Посмотри, какие сделаны плавные переезды с этажа на этаж. Вздумаешь поехать в гости к дружку — пожалуйста! Ты понимаешь, насколько интереснее станет жизнь? — не унимался лётчик.
— Понимаю, — с трудом выдавил из себя Лука. Вот, кажется, ко всему привык он в этом госпитале, а всё равно не может оставаться спокойным, когда люди находят радость на дне своих страданий.
— Новоселье устроим на высшем уровне, — весело планировал Семён Лихобор, — придёшь и обязательно приведёшь с собой девушку, хочу её посмотреть, какая она…
— Нет у меня девушки, — спокойно ответил Лука. — Вот чего нет, того нет.
— Нет? — удивился отец. — Двадцать семь лет, и нет девушки? Ты кто, монах, ханжа или, может, хворый?..
— Нет, я здоров, — ответил Лука и вдруг вспомнил Оксану, свою комнату, широкую тахту…
— Так почему же нет девушки? — настаивал отец.
— Была, не сошлись характерами.
— Бросила, гарбуза тебе поднесла?
— Не надо об этом, отец, — попросил Лука.
— А-а, она была замужняя, — догадался отец.
— Да. — Молодой Лихобор низко опустил голову. Продолжать этот разговор — легче повеситься.
— Не захотела уйти к тебе, семью бросить?
— Да, — согласился парень, удивляясь, как это отец угадывает правду.
— Ну, ничего, — мягко сказал старый Лихобор. — Её забудь, ищи другую. Внуков хочу увидеть перед смертью.
— Вот чего не обещаю в ближайшем будущем, того не обещаю, — уже смело проговорил Лука.
— Нет, обязательно должны ходить по земле маленькие Лихоборы, — стоял на своём отец. — И чем больше, тем лучше.
— Да, чем больше, тем лучше, — повторил Лука.
— А ты, оказывается, хитрый. Не всё мне рассказываешь.
— Не всё, — признался молодой Лихобор. — Есть на свете такие вещи, о которых и отцу родному рассказать трудно. Но ты не обижайся, когда-нибудь расскажу,
— Я знаю, — сказал отец.

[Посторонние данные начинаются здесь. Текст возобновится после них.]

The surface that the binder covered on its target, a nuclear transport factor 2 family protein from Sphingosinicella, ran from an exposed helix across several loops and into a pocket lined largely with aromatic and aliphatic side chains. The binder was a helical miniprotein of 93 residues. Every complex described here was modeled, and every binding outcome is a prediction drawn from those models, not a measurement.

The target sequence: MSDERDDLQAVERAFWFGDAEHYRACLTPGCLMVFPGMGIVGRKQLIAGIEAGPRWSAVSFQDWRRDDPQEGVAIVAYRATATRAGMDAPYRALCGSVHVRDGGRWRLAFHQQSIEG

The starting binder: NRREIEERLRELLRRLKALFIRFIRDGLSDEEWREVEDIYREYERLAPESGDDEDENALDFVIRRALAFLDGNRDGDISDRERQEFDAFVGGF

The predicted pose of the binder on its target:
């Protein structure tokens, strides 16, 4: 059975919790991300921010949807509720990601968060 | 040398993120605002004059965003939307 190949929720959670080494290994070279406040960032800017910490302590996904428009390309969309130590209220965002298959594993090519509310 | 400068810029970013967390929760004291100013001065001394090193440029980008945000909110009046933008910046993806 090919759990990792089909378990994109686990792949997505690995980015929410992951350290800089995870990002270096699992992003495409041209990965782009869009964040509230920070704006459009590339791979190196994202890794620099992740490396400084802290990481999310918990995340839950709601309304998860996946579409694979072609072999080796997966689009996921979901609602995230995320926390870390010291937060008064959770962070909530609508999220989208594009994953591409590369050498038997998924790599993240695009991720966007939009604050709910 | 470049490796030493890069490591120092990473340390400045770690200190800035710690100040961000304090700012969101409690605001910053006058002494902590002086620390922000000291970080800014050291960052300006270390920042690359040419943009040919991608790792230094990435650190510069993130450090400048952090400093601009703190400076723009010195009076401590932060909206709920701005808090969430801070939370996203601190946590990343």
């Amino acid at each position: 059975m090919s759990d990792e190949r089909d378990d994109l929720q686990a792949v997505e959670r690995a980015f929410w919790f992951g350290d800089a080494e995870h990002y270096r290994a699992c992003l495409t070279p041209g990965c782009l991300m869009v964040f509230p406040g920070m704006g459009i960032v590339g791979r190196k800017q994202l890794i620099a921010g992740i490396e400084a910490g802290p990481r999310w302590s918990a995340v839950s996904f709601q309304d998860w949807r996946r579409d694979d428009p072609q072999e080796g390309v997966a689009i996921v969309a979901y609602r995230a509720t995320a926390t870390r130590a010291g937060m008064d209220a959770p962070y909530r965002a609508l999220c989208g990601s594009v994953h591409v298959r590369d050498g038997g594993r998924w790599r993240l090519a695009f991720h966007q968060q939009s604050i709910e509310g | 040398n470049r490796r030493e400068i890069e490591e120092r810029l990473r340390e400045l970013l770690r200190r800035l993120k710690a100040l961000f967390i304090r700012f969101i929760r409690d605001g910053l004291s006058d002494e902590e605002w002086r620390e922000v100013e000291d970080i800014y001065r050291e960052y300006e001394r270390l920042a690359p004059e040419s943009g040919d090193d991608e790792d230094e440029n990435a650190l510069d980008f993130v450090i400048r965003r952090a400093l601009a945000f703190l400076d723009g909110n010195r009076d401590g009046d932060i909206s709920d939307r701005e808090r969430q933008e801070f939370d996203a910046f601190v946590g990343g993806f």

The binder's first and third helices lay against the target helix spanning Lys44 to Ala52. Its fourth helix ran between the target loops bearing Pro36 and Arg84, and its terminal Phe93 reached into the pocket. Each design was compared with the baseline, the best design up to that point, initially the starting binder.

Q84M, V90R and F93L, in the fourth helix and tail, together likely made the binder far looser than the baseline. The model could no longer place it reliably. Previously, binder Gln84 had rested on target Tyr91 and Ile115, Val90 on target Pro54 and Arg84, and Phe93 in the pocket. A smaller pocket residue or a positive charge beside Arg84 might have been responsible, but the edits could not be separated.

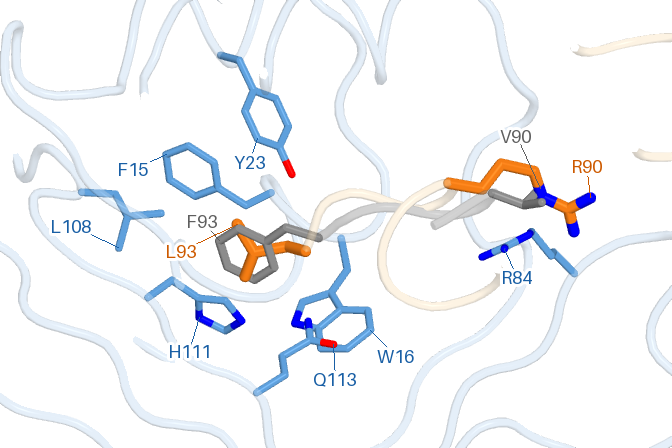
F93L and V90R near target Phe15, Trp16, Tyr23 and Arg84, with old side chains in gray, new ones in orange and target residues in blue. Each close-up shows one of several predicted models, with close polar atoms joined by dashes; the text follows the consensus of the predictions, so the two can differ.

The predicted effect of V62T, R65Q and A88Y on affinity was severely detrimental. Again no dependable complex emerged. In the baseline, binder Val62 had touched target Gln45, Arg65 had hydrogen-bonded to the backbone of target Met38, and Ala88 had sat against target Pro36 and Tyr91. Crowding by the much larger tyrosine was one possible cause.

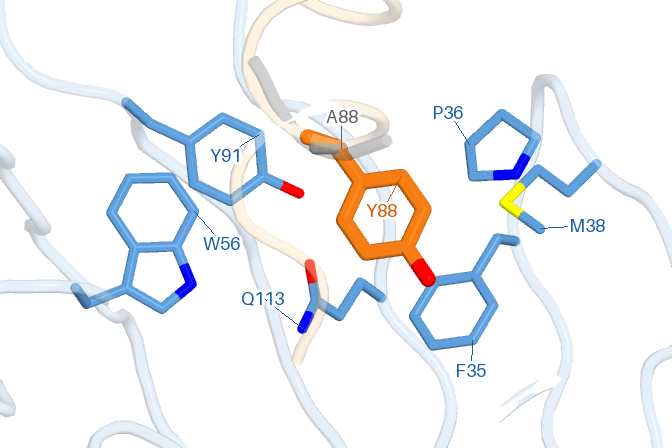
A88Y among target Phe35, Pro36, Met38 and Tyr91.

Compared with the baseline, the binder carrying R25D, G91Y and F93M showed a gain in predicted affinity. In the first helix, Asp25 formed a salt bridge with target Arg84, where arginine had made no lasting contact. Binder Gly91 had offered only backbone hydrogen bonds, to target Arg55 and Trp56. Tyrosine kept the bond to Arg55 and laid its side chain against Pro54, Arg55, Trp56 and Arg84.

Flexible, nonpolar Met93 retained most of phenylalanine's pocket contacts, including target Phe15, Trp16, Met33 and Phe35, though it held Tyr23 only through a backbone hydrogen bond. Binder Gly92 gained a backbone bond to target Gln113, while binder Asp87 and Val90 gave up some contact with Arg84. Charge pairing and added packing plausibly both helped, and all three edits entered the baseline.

И оба замолчали. Молчание было долгим, но лёгким, не тягостным. — Как дела на заводе? — сменил он тему разговора.
— На новую модель скоро перейдём.
— Что это за самолёт? Когда начнёте осваивать? — Отец даже подскочил на своей кровати. — Ты у меня какой-то не очень догадливый… Такое событие, а он молчит!

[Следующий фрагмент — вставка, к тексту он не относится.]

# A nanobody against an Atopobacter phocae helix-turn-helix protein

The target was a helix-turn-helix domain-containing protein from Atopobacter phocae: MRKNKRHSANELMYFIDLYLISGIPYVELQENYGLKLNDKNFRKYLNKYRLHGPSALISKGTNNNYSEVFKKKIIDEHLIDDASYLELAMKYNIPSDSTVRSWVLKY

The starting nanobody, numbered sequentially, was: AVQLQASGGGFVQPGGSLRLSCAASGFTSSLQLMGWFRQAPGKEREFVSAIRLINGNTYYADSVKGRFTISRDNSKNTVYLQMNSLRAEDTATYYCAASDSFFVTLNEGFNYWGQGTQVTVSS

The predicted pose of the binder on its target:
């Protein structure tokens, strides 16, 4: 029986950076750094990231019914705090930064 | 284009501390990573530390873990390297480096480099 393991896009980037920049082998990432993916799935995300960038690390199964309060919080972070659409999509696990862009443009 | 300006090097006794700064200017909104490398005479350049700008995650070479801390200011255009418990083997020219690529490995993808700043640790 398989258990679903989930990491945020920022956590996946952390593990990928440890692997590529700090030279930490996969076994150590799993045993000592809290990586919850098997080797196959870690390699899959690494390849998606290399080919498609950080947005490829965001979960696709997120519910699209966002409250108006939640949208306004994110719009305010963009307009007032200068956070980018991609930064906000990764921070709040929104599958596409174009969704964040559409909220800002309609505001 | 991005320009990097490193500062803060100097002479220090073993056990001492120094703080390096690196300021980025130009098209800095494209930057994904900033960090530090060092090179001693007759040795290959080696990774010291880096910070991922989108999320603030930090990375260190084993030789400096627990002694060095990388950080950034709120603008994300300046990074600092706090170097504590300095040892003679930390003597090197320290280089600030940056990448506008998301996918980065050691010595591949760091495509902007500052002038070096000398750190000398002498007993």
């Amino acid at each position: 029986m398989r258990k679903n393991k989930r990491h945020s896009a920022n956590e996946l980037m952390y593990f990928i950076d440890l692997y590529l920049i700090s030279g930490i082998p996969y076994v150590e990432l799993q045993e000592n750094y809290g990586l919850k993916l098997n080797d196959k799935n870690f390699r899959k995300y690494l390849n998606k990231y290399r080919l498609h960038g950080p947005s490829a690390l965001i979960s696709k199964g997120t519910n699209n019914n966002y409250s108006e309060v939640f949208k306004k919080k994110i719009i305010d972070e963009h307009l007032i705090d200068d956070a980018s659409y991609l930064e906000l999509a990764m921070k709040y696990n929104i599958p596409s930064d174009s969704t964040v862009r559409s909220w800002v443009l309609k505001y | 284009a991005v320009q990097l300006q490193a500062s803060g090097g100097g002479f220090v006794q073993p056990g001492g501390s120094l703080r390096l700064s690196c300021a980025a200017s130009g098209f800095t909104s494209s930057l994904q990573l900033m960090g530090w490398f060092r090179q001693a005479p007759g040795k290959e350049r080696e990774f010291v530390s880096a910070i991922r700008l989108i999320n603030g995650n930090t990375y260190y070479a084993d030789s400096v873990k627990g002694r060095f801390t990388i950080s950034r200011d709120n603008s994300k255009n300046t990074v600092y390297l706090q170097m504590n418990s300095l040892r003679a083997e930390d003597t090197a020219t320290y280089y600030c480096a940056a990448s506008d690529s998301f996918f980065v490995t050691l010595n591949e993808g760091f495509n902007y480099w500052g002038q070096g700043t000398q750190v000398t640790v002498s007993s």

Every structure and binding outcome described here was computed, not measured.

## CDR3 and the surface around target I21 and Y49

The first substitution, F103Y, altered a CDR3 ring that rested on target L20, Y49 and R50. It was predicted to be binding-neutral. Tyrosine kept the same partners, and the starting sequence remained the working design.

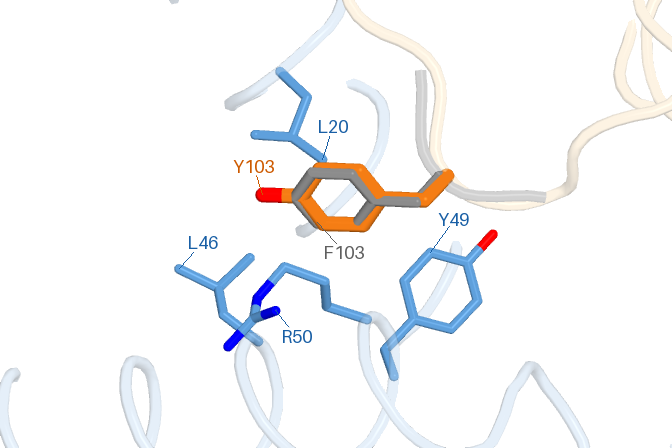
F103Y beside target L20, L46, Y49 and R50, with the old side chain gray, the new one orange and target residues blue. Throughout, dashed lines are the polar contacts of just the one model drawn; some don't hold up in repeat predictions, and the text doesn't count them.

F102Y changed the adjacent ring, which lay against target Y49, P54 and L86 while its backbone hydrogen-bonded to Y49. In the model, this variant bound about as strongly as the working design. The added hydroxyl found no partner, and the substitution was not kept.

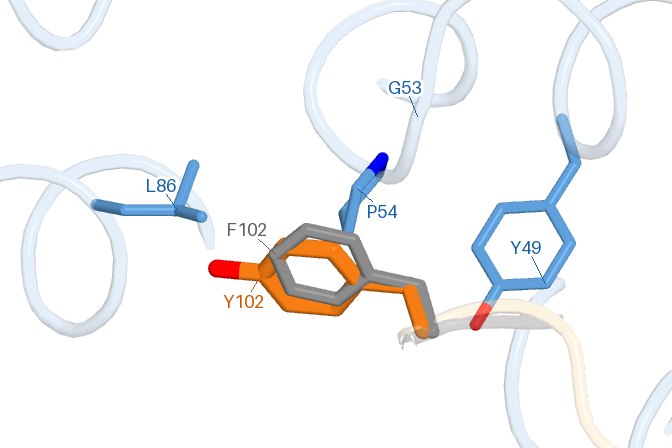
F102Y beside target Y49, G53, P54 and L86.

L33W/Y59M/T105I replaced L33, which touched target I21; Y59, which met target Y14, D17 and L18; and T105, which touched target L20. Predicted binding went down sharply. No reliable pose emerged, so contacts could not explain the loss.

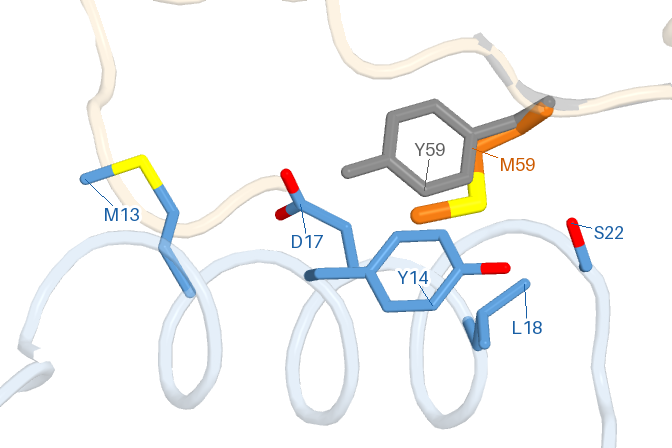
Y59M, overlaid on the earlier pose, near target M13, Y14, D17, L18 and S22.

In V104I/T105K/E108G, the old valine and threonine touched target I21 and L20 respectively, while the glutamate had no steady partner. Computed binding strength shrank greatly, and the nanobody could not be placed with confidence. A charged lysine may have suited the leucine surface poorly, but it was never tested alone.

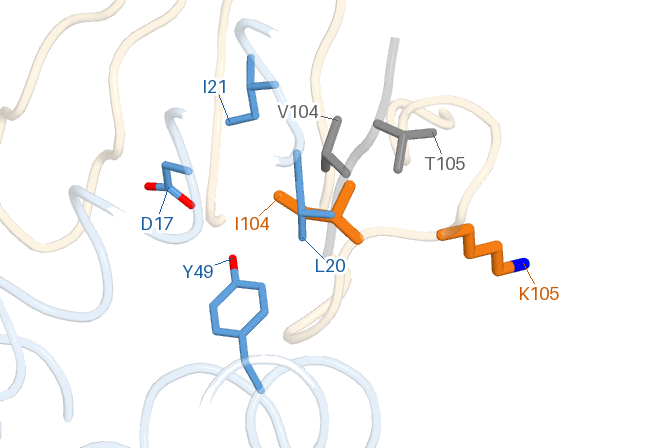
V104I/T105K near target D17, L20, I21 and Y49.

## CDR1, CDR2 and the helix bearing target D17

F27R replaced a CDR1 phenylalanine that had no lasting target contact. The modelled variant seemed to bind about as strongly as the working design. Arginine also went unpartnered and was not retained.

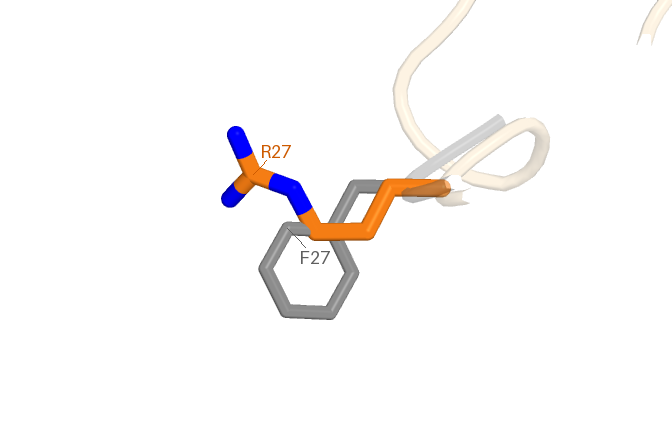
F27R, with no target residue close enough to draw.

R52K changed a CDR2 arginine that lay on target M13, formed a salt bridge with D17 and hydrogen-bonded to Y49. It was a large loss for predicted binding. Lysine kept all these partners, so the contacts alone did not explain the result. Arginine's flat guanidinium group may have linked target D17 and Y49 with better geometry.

— Это верно, не очень догадливый, — охотно согласился Лука. — А самолёт будет такой…
Три часа за разговором промелькнули, как одна минута, и Лука даже удивился, когда в палату вошла няня с ужином.
— Давай-ка, сматывай удочки, — сурово приказала она. — Кормить их буду.

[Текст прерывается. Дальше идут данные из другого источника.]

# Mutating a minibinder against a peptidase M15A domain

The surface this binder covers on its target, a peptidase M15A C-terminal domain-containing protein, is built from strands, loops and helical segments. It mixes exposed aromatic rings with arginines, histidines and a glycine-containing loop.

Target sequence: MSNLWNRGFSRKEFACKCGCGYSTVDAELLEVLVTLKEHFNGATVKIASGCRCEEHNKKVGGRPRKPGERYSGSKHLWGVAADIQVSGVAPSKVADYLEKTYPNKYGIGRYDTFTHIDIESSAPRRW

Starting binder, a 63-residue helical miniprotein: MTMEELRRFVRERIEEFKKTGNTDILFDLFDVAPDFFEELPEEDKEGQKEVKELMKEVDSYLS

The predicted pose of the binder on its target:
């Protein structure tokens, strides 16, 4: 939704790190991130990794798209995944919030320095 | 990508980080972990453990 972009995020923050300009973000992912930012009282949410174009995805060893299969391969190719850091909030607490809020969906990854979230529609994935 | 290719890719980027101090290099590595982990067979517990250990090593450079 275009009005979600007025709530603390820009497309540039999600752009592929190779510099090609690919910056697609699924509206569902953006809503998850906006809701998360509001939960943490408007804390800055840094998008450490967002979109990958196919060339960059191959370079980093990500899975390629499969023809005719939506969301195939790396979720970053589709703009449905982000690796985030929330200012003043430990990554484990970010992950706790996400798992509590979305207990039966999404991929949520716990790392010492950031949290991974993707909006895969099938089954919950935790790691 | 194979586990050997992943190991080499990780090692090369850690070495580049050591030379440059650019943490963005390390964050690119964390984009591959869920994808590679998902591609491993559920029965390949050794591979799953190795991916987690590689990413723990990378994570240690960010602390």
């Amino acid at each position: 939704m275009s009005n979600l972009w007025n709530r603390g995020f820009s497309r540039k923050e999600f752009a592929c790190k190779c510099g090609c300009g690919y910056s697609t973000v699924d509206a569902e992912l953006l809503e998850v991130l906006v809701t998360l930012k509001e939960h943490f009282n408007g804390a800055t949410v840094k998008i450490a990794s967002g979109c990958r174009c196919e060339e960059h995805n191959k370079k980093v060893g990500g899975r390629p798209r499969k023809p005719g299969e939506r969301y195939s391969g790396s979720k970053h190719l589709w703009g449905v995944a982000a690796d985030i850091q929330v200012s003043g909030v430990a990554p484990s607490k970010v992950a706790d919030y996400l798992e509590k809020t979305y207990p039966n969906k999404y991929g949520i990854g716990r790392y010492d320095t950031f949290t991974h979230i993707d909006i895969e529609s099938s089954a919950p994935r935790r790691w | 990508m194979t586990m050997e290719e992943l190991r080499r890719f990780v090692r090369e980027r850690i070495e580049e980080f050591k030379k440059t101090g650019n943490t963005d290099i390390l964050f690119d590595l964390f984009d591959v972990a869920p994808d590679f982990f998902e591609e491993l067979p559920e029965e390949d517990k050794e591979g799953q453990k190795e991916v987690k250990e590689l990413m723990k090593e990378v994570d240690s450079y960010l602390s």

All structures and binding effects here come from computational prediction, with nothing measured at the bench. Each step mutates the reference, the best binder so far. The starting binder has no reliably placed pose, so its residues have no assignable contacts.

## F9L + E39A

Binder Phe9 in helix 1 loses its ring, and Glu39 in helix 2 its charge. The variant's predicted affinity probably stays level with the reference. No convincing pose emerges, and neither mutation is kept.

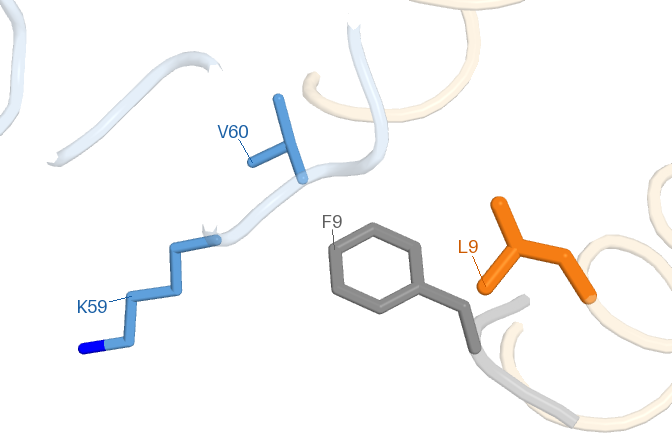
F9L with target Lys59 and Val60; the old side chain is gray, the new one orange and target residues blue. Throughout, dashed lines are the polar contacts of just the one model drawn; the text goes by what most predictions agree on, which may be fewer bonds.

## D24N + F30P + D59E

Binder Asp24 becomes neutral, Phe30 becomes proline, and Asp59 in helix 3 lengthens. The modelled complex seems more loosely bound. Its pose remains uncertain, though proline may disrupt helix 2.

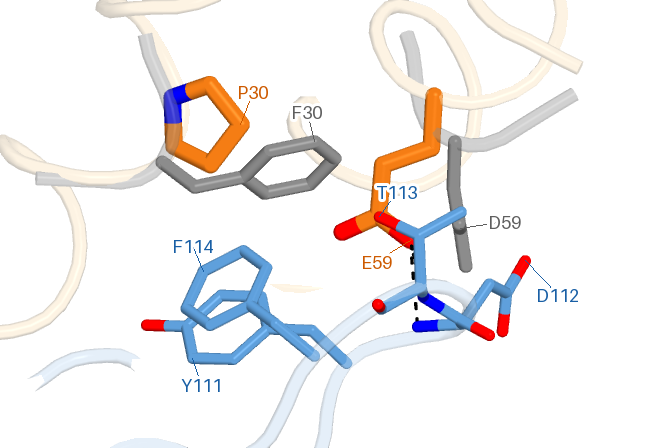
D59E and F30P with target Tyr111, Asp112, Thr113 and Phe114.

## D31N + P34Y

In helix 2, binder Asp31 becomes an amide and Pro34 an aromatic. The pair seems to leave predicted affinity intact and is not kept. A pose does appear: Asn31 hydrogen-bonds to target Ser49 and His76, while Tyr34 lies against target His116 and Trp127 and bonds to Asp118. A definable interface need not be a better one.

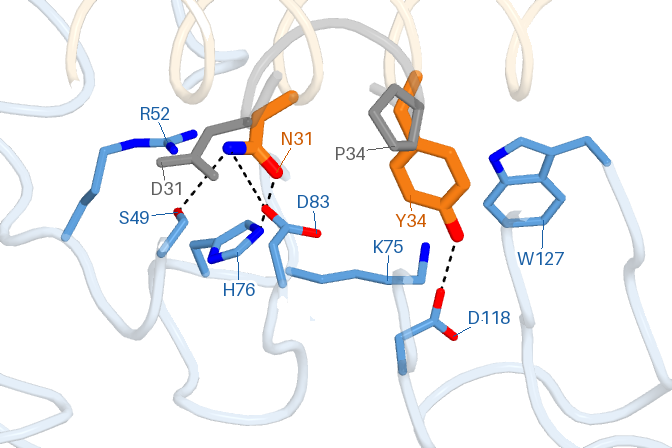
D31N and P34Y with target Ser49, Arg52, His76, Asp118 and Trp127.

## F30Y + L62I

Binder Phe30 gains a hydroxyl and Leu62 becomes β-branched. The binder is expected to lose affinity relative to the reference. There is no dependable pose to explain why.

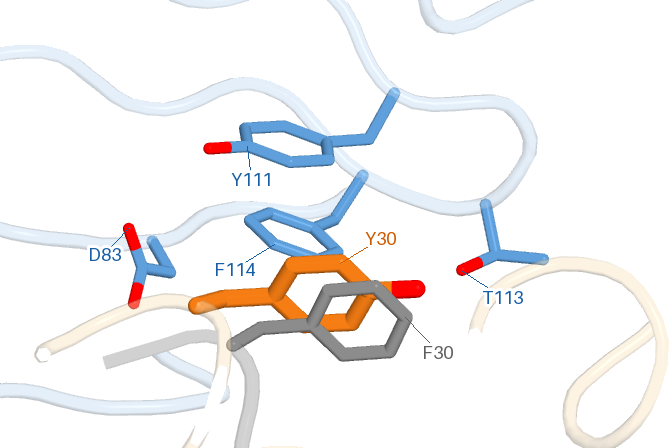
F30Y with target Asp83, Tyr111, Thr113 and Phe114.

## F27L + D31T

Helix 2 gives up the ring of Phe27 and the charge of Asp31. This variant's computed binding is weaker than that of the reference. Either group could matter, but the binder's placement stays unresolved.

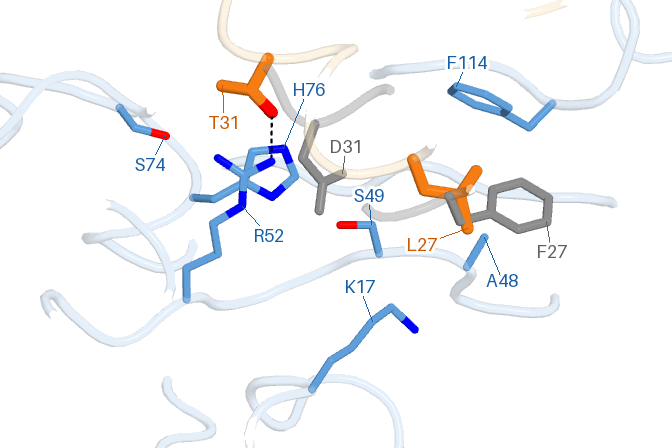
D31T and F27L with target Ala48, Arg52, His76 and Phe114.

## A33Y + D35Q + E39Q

— Обязательно в следующую субботу принеси мне фотографию нового самолёта. Не забудь, — приказал отец.
— Принесу, если разрешат:
Лука неохотно попрощался. Ему всегда был труден этот момент расставания, когда гасли глаза отца, покрываясь прозрачной, но хорошо заметной тенью тоски. Но на этот раз прощание вышло лёгким и весёлым.
Может, впервые за долгие годы покинул Лука палату, не ощущая боли в сердце. Вышел на деревянное крыльцо, посмотрел и удивился — на скамейке возле резных слегка подгнивших перил сидела девушка. Склонилась, уткнула локти в колени, ладонями подпёрла щёки. Сидит, смотрит на сосны перед собой, будто собралась ждать всю жизнь. Присмотрелся повнимательней: Карманьола сидит на лавочке возле седьмого корпуса и ко-го-то ждёт.